戦時中の各国別のプロパガンダの分類が面白い。
プロパガンダ(宣伝工作)の目的は、「敵国の国民の敵の考え方、行動を自国に有利になるように誘導すること」だ。
戦時だけではなく今もさかんに行われているはず。
国別プロパガンダの特徴
ドイツ……論理派
- 理屈っぽい→理屈で敵を説き伏せようとする
- 敵の為政者に向けて、論理的に
フランス……平時派
- 戦時の宣伝も平時の延長のよう
アメリカ……報道派
- 報道を多く流せば勝つと思い込んでいる
- 広告と宣伝を混同している
- 敵を倒すことより多民族社会の内部崩壊を心配?
イギリス……謀略派
- 冷静
- 敵国民の戦意を打ち砕くことに集中
- 質問する
- 結論は言わずに、敵に考えさせる
- 臨機応変に相手によってやり方を変える
上記の国の中で、イギリスが一番狡猾そうだと感じた。
「質問するだけで結論は言わず、相手に考えさせる」
というのは流行のプロパガンダ手法だ。
今のままだと地獄に落ちるわよ!
例えば、
「あなたは今のままでいいんですか?」
という質問をする。
決して
「あなたは今のままではダメになる」
とは言わない。
しかし、質問された人は
「今のままでは自分はダメになる」
と自分自身で結論づけてしまう。
「質問」というのは疑問を解消するためだけではなく、相手の考え方を変えるために利用(悪用?)される場合があるということは、知っておいて損はない。

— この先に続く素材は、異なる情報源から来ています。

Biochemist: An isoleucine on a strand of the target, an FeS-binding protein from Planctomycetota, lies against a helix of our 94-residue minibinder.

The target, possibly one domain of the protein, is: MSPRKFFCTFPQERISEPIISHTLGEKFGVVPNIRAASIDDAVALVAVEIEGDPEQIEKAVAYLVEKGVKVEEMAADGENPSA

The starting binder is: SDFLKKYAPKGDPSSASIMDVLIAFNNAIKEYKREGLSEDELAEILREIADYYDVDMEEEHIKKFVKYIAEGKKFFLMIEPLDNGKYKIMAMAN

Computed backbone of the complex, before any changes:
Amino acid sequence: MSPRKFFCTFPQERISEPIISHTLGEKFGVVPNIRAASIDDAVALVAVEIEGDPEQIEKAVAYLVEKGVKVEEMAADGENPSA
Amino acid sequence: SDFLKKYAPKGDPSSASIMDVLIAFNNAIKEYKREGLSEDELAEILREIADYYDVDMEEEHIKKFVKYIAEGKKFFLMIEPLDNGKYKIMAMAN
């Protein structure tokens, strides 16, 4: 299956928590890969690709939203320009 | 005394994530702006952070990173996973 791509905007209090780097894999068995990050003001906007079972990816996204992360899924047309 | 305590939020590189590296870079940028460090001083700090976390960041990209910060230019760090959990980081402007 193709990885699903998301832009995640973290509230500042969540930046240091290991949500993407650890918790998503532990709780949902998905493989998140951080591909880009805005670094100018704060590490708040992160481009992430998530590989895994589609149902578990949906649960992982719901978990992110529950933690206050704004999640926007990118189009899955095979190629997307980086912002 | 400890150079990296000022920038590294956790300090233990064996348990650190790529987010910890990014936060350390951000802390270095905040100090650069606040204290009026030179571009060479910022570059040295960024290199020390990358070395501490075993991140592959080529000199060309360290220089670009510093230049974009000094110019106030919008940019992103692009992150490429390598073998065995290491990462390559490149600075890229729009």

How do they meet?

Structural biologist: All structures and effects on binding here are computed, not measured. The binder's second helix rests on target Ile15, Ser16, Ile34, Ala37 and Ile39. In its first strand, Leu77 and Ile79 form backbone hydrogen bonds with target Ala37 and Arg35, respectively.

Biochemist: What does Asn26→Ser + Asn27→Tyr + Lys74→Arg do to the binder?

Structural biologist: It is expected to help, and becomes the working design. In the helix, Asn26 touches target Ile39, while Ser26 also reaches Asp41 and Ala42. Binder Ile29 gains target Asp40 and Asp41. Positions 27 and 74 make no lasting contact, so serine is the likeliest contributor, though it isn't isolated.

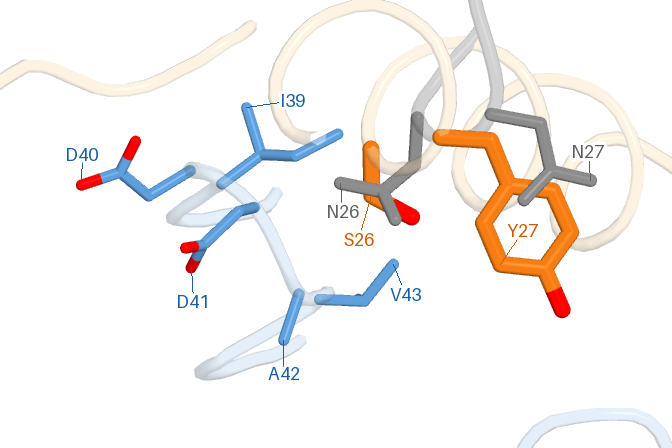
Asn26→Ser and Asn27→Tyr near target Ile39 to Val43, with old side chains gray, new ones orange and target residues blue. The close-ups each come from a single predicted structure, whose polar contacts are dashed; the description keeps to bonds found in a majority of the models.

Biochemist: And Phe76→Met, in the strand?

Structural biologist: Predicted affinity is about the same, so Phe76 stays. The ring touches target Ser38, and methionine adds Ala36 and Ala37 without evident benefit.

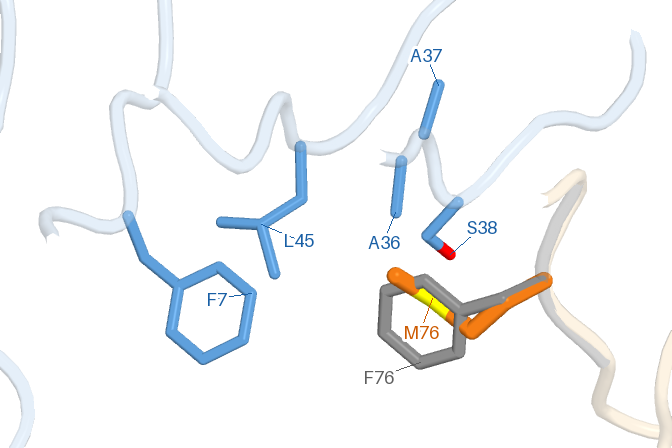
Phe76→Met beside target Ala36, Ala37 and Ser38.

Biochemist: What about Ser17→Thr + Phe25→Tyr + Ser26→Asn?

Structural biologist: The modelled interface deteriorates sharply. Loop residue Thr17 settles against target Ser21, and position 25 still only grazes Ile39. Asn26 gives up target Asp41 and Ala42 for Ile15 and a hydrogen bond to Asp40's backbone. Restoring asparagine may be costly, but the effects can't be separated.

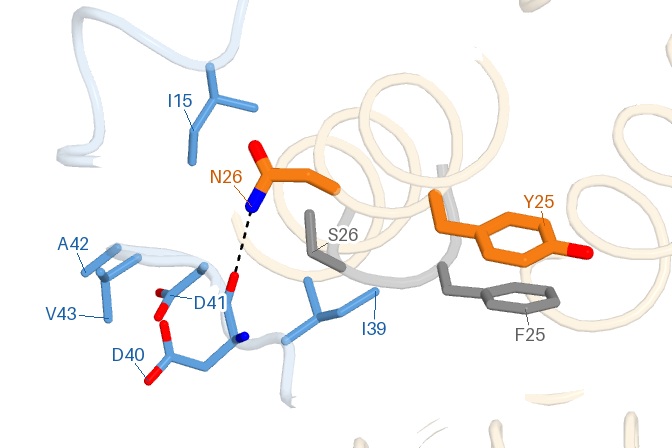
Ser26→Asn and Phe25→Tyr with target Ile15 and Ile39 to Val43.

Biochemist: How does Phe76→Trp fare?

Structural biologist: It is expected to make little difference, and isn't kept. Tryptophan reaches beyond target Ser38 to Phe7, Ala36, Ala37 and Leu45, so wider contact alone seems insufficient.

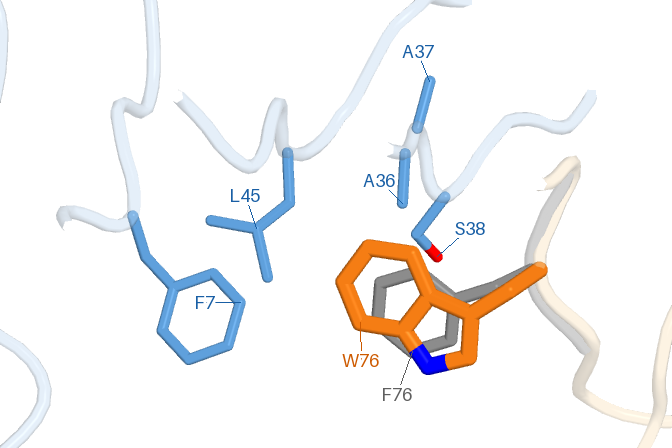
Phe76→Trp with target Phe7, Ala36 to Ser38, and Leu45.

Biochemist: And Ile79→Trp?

※「こんなことをしているあなたを見たら、天国のご両親(or おじいさん、神様、お天道様、警察、上司、顧客、アメリカ、中国etc)は喜ぶでしょうか?」というのも有効な質問だ。
天国にいる人や神様は何を考えているか確かめようがないし、信仰心、良心、恐怖心という弱点を突くことができる。
※2015年に文庫版が出ている。